• **Exercise directions**: Lines holding the word "take" are the ones to copy from the data below.

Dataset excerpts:

————————

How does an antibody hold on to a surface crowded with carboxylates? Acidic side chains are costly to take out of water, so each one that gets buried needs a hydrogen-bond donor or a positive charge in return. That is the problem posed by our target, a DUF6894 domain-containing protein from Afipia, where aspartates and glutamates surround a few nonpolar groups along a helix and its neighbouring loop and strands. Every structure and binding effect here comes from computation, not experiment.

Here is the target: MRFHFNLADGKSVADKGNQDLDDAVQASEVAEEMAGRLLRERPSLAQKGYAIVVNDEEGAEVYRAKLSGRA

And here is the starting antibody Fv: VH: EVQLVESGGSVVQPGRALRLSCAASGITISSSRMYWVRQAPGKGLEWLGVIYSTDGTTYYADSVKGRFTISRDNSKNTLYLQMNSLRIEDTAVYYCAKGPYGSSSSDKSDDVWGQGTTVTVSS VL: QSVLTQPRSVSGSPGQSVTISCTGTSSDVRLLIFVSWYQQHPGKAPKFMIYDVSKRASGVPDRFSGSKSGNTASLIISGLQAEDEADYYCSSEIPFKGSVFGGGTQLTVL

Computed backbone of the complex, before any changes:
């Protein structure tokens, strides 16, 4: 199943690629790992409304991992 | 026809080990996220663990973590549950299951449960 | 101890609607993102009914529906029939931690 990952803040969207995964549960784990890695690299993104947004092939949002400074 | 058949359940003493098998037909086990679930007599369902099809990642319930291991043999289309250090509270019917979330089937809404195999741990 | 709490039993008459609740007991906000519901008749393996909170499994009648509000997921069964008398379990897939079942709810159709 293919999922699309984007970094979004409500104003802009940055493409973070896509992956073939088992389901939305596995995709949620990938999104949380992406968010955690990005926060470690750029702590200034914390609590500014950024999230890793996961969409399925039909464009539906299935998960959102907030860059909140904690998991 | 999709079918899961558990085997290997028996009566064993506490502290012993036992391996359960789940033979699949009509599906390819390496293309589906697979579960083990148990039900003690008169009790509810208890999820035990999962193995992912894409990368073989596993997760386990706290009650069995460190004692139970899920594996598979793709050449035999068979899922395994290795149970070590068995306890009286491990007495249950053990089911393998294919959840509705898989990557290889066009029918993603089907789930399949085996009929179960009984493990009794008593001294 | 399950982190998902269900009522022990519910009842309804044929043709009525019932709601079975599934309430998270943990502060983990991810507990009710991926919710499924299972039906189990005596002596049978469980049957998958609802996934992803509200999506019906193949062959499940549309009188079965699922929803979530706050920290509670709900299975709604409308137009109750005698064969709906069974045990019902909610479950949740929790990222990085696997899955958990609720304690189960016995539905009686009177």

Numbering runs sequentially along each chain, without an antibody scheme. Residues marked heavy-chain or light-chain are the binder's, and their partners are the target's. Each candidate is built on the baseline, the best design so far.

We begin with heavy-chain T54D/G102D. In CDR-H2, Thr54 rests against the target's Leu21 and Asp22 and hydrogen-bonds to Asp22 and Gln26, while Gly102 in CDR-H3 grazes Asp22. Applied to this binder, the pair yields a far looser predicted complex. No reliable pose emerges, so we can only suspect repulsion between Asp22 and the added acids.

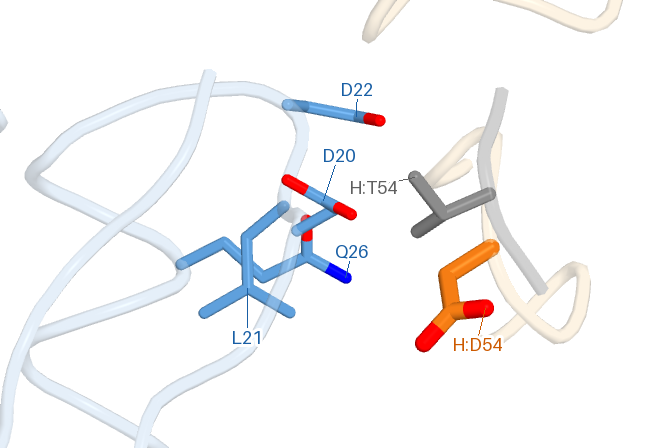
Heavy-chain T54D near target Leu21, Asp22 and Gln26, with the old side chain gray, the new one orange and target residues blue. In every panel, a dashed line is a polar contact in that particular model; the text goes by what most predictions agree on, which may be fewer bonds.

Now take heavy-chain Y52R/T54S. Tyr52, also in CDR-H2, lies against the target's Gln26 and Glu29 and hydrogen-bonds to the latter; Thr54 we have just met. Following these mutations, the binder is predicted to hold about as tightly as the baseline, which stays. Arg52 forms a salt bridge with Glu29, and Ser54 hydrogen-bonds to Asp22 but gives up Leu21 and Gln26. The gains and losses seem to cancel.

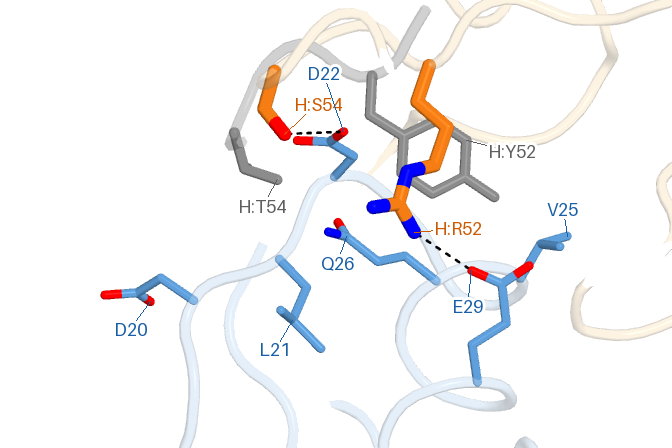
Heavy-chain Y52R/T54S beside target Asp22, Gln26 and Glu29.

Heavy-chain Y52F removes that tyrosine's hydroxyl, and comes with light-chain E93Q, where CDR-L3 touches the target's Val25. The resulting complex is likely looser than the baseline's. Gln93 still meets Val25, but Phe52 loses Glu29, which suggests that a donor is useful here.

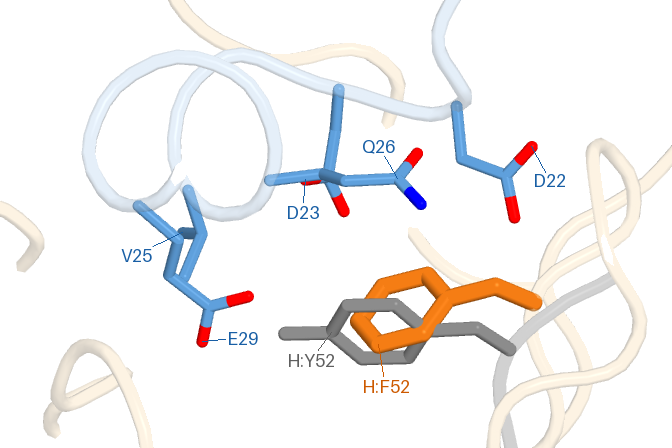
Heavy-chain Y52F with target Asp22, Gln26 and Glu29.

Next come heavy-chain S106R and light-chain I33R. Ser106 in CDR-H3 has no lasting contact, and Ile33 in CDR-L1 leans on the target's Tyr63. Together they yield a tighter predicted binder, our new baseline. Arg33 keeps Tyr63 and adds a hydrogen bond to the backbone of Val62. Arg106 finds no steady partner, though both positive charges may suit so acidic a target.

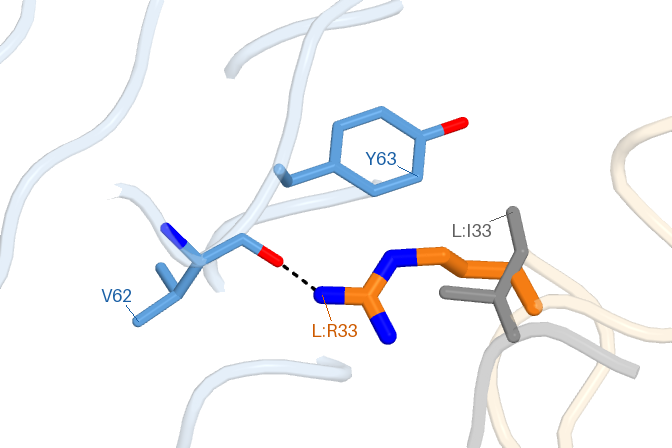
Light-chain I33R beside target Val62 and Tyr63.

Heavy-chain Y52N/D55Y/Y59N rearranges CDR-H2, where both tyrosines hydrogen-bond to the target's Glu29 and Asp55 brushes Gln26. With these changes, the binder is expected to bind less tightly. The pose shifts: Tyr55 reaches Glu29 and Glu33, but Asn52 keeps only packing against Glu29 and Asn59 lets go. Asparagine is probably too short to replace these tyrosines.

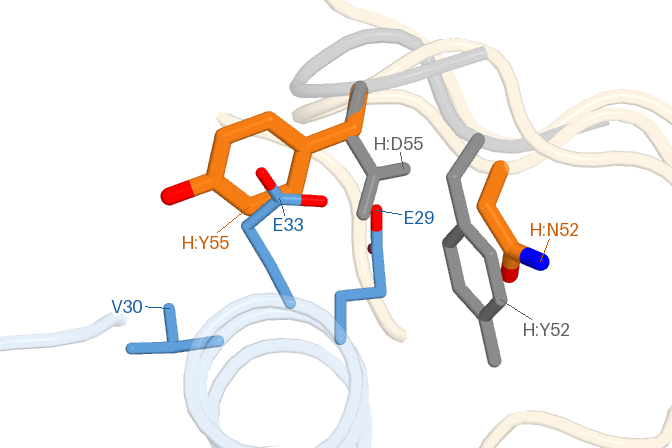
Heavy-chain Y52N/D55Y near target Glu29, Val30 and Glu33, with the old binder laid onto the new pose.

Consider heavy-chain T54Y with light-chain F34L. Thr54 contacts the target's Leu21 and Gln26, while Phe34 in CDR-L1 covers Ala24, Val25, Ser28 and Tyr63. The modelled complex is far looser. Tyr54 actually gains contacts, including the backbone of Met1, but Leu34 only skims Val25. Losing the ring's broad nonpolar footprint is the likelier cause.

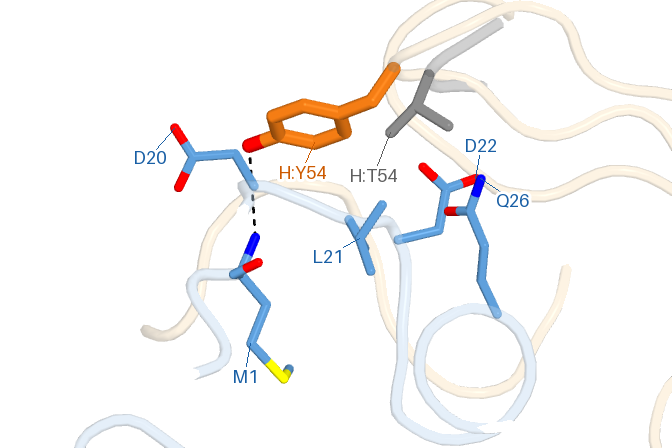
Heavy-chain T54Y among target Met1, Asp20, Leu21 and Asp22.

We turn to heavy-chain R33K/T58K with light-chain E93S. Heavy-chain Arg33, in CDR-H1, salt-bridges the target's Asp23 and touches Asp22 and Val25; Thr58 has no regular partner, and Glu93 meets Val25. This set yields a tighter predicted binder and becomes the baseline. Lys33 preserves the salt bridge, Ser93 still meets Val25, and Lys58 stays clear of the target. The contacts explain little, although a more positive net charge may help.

————————

• **Solution to this task**:
How does an antibody hold on to a surface crowded with carboxylates? Acidic side chains are costly to take out of water, so each one that gets buried needs a hydrogen-bond donor or a positive charge in return. That is the problem posed by our target, a DUF6894 domain-containing protein from Afipia, where aspartates and glutamates surround a few nonpolar groups along a helix and its neighbouring loop and strands. Every structure and binding effect here comes from computation, not experiment.
Now take heavy-chain Y52R/T54S. Tyr52, also in CDR-H2, lies against the target's Gln26 and Glu29 and hydrogen-bonds to the latter; Thr54 we have just met. Following these mutations, the binder is predicted to hold about as tightly as the baseline, which stays. Arg52 forms a salt bridge with Glu29, and Ser54 hydrogen-bonds to Asp22 but gives up Leu21 and Gln26. The gains and losses seem to cancel.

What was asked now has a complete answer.